The Society to Encourage Studies at Home (1873 - ca. 1897) (often abbreviated as SH) was the first correspondence school in the United States. It was founded in Boston, Massachusetts, by Anna Eliot Ticknor.

==History==
The Society to Encourage Studies at Home was founded in 1873 by Anna Eliot Ticknor (1823-1896), daughter of George Ticknor, historian and Harvard professor. Its purpose was "to induce among ladies the habit of devoting some part of every day to study of a systematic and thorough kind.". It was loosely based upon the English Society for the Encouragement of Home Study though it differed from that institution in a number of respects. The English society extended its benefits only to upper class women of leisure whereas the American society served women of all classes and specifically sought to serve women who were already busy with chores of the home, showing how they might profitably use their time for study and enlightenment. Further, the English society provided only a standard curriculum and students were expected to complete the course work on their own. The American society provided individually planned courses and constant interactive communications between instructors and students. Finally, the English society required its students to travel to London to take a final competitive examination. The American society with its individualized teaching plans dispensed with this formality judging it impractical due to the geographic distances between instructors and students and recognizing the limited financial means of many of its students.

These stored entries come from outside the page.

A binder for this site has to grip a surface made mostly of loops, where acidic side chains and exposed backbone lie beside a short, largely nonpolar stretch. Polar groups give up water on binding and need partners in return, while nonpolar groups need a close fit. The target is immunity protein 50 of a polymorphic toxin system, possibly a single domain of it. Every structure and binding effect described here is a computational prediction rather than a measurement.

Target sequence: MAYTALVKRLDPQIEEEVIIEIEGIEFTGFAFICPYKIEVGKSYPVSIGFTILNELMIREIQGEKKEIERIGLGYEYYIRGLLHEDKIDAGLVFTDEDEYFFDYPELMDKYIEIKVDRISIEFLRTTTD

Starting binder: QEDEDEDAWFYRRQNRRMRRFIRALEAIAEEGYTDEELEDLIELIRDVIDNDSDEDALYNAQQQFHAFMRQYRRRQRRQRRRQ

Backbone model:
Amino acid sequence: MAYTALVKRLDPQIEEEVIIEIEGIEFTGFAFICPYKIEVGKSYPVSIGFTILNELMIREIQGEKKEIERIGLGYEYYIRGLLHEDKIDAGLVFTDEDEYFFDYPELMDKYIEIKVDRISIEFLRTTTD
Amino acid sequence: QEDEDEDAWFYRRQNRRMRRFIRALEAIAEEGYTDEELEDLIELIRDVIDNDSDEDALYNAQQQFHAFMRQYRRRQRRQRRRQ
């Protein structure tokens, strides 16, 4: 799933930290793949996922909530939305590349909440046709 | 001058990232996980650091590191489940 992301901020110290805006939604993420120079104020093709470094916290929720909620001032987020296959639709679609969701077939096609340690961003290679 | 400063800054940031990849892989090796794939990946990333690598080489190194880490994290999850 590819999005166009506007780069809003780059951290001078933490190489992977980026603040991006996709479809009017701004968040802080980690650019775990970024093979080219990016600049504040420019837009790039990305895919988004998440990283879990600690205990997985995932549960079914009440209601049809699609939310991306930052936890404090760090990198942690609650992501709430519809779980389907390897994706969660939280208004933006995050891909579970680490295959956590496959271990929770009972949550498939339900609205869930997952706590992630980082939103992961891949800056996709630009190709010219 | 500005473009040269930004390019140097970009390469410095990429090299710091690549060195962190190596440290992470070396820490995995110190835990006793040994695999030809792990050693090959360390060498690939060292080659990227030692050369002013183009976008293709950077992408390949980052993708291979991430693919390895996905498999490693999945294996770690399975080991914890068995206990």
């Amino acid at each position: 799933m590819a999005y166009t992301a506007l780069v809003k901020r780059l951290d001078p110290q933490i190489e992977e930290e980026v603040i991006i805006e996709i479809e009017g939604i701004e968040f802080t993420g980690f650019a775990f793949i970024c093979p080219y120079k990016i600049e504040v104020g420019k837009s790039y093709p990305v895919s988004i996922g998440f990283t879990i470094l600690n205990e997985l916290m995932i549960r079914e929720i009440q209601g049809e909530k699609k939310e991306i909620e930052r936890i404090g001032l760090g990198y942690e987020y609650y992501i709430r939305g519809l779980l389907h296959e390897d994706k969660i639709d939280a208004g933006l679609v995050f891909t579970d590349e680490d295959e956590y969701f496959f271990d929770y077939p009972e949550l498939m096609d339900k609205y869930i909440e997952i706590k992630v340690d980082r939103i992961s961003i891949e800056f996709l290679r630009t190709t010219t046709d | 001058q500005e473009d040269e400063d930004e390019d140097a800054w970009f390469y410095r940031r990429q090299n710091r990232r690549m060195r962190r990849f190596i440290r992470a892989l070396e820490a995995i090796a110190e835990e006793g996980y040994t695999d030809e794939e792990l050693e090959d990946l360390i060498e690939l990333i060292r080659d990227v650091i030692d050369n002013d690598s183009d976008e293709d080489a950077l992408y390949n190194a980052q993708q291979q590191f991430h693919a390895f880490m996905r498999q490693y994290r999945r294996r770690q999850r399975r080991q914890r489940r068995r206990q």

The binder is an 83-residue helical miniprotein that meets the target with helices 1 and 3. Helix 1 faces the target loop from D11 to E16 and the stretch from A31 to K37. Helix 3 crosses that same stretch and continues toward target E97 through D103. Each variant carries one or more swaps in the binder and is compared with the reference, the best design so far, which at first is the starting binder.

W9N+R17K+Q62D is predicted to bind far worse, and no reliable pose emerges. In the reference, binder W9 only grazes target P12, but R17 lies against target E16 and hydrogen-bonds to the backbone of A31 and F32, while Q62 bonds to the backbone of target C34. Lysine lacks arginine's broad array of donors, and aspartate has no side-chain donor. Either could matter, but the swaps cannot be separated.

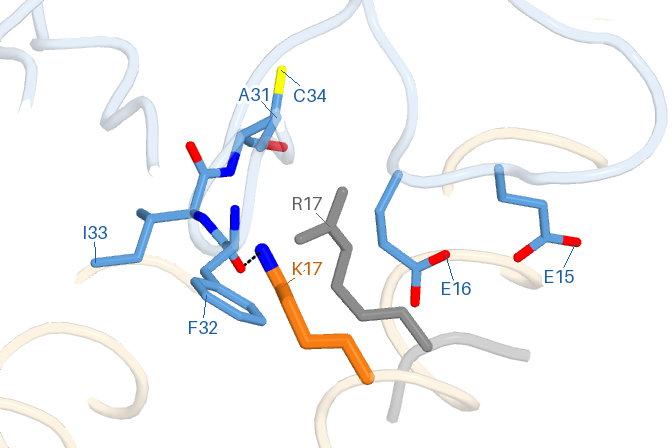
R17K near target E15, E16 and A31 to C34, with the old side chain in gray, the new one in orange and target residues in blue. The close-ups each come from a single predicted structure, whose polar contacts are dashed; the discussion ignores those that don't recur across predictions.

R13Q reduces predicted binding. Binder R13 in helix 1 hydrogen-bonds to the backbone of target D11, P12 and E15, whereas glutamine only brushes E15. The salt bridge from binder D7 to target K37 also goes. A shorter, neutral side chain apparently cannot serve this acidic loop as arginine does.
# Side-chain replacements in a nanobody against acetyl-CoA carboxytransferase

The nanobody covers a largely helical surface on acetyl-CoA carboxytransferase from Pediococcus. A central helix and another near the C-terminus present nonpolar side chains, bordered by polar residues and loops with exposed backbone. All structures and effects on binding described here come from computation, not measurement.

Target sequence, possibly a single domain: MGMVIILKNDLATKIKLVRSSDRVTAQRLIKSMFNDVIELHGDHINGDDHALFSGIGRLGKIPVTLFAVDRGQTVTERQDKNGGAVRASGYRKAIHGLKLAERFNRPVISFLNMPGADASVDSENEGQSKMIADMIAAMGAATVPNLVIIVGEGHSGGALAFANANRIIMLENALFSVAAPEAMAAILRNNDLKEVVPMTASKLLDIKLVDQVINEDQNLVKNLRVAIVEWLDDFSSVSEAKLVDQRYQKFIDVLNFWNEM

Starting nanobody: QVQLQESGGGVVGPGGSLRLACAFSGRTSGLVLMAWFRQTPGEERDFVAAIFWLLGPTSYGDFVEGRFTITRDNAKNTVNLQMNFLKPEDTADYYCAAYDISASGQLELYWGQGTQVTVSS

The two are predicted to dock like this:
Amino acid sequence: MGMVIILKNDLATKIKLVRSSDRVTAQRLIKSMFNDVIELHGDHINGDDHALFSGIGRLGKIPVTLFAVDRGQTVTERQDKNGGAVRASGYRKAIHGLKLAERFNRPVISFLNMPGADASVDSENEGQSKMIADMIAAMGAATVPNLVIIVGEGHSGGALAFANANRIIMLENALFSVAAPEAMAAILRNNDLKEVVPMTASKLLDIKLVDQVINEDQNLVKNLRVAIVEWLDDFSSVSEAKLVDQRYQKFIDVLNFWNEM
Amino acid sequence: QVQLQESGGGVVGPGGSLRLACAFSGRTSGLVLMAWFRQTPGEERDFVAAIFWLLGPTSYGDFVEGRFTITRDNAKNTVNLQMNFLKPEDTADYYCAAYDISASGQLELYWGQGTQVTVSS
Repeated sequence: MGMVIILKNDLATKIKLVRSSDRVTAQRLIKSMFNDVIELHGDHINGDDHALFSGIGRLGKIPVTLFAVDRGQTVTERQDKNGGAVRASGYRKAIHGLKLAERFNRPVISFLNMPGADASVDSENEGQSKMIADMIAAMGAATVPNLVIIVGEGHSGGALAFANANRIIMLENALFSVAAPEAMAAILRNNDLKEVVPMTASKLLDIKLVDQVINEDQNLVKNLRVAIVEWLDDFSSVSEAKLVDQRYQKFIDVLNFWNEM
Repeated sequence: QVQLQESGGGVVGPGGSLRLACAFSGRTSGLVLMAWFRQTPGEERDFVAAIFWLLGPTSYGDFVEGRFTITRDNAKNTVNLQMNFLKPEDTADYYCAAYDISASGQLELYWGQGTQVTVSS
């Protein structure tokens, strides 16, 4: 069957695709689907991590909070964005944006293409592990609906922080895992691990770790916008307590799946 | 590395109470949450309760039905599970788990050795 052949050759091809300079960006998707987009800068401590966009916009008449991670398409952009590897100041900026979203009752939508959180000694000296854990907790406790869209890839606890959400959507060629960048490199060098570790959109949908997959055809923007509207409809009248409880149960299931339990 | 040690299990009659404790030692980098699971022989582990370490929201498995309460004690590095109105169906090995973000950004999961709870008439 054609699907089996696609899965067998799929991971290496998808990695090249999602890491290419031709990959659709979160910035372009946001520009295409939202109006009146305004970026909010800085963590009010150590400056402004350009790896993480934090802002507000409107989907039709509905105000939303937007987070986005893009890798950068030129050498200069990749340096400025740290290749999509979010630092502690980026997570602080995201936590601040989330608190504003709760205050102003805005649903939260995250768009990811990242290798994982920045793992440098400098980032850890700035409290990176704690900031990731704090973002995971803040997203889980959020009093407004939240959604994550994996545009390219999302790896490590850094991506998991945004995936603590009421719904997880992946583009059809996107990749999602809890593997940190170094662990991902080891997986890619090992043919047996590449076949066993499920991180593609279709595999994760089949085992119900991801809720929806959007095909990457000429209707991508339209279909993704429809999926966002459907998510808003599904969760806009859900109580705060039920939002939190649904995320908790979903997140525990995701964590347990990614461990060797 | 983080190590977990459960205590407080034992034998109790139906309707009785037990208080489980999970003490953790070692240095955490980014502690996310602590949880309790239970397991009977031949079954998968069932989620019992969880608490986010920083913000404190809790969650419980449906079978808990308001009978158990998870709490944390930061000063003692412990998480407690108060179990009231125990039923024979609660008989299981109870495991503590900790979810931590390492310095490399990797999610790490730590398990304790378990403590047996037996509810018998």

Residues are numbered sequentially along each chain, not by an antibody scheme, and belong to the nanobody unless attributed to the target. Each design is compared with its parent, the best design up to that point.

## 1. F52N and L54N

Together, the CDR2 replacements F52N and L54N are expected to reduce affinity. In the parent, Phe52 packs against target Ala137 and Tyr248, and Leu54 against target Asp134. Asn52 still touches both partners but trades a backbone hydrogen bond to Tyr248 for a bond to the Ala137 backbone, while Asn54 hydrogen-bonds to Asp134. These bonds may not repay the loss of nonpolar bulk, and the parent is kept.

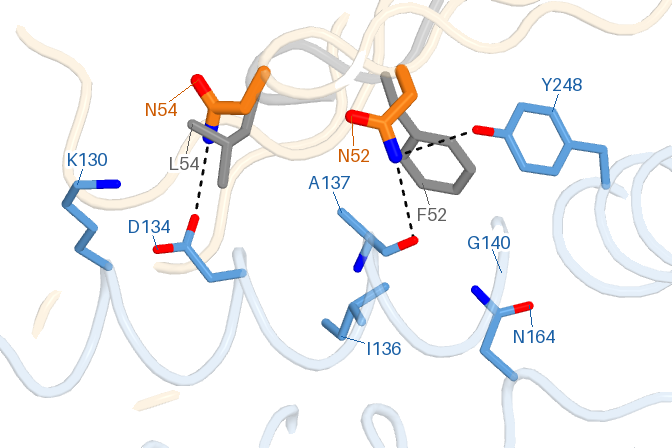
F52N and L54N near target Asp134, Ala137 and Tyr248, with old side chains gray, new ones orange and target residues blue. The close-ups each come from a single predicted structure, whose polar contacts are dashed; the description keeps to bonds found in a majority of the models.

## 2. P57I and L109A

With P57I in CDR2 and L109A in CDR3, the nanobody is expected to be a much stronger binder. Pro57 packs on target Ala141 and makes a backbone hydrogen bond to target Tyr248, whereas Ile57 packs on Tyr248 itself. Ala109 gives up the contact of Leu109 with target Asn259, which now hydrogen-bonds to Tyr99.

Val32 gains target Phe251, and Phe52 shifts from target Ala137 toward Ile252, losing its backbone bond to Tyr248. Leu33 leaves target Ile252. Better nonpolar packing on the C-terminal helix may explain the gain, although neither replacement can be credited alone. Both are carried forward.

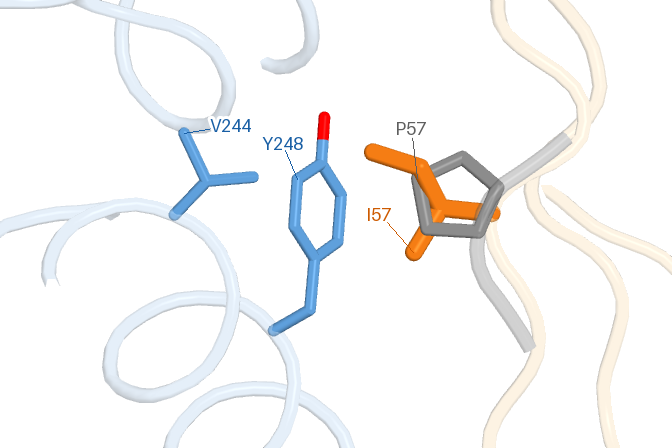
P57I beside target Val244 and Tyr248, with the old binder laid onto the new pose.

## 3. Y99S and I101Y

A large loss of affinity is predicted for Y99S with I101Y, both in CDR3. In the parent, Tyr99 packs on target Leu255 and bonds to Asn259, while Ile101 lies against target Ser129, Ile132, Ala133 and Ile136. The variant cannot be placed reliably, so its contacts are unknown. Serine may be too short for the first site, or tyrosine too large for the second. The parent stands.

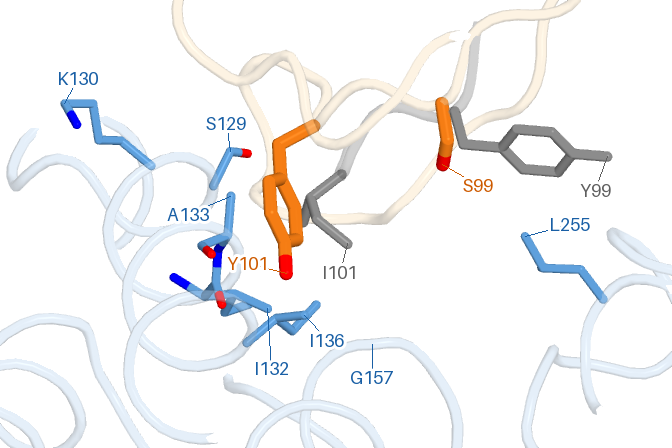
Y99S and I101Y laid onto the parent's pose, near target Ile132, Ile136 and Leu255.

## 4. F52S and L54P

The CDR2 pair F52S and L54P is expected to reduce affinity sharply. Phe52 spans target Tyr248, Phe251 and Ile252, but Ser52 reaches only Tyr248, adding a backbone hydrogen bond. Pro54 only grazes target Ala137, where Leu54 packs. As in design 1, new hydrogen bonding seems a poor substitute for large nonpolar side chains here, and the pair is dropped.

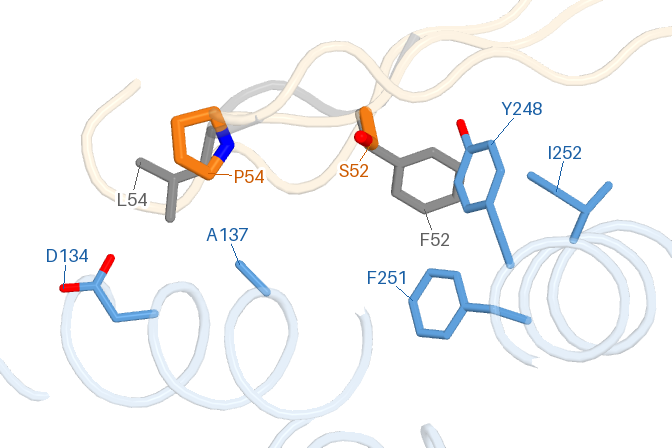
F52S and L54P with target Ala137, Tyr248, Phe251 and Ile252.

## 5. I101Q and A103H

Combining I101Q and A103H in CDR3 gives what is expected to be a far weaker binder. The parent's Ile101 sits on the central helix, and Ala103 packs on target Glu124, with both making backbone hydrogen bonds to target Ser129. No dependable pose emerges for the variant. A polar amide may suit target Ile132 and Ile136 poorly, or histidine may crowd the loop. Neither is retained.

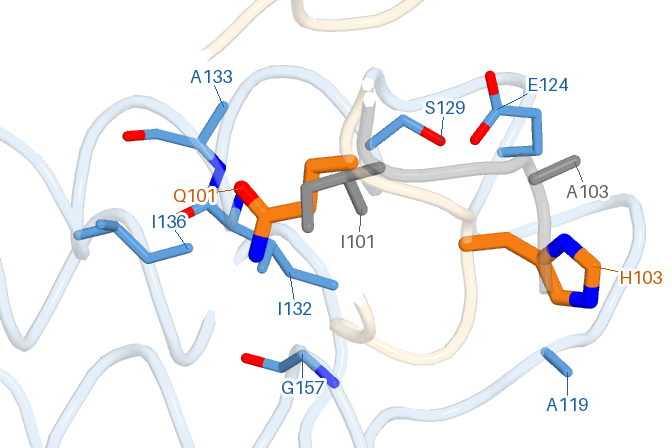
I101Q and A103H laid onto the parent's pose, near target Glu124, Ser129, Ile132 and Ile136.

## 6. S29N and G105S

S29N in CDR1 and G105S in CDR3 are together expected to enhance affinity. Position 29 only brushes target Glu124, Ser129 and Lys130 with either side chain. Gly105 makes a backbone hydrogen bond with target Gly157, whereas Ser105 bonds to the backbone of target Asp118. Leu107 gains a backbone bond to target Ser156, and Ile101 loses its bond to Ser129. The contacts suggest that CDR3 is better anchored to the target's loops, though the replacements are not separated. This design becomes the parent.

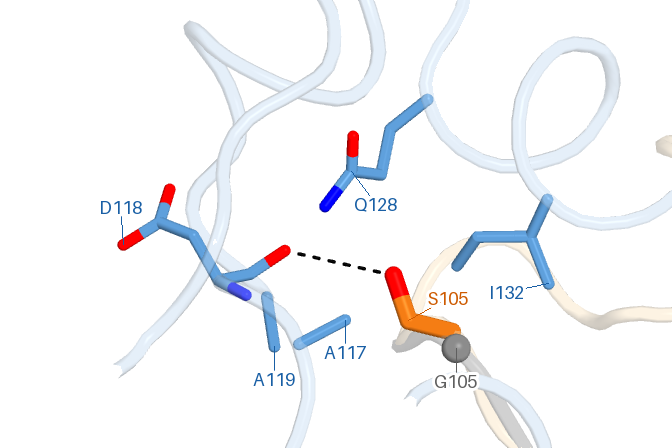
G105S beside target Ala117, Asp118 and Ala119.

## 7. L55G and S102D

The courses were open only to women and over the 24 years of its existence it served 7,086 students and had over 200 correspondent teachers. The society was voluntarily dissolved in 1897 after the death of Anna Ticknor. Among those involved as teachers were: Ellen Swallow Richards (science), Vida Dutton Scudder (English), Lucretia Crocker (science), Katherine Peabody Loring (history), Alice James (history), Lucy Elliot Keeler (history), Florence Trail (ancient history) and Elizabeth Thorndike Thornton (history).

Among the students of the society were: Mary Parker Follett and Charlotte Perkins Gilman. The Society maintained several thousand volumes in a lending library which was paid for by the small fees charged to students. Instructors offered their time and services free.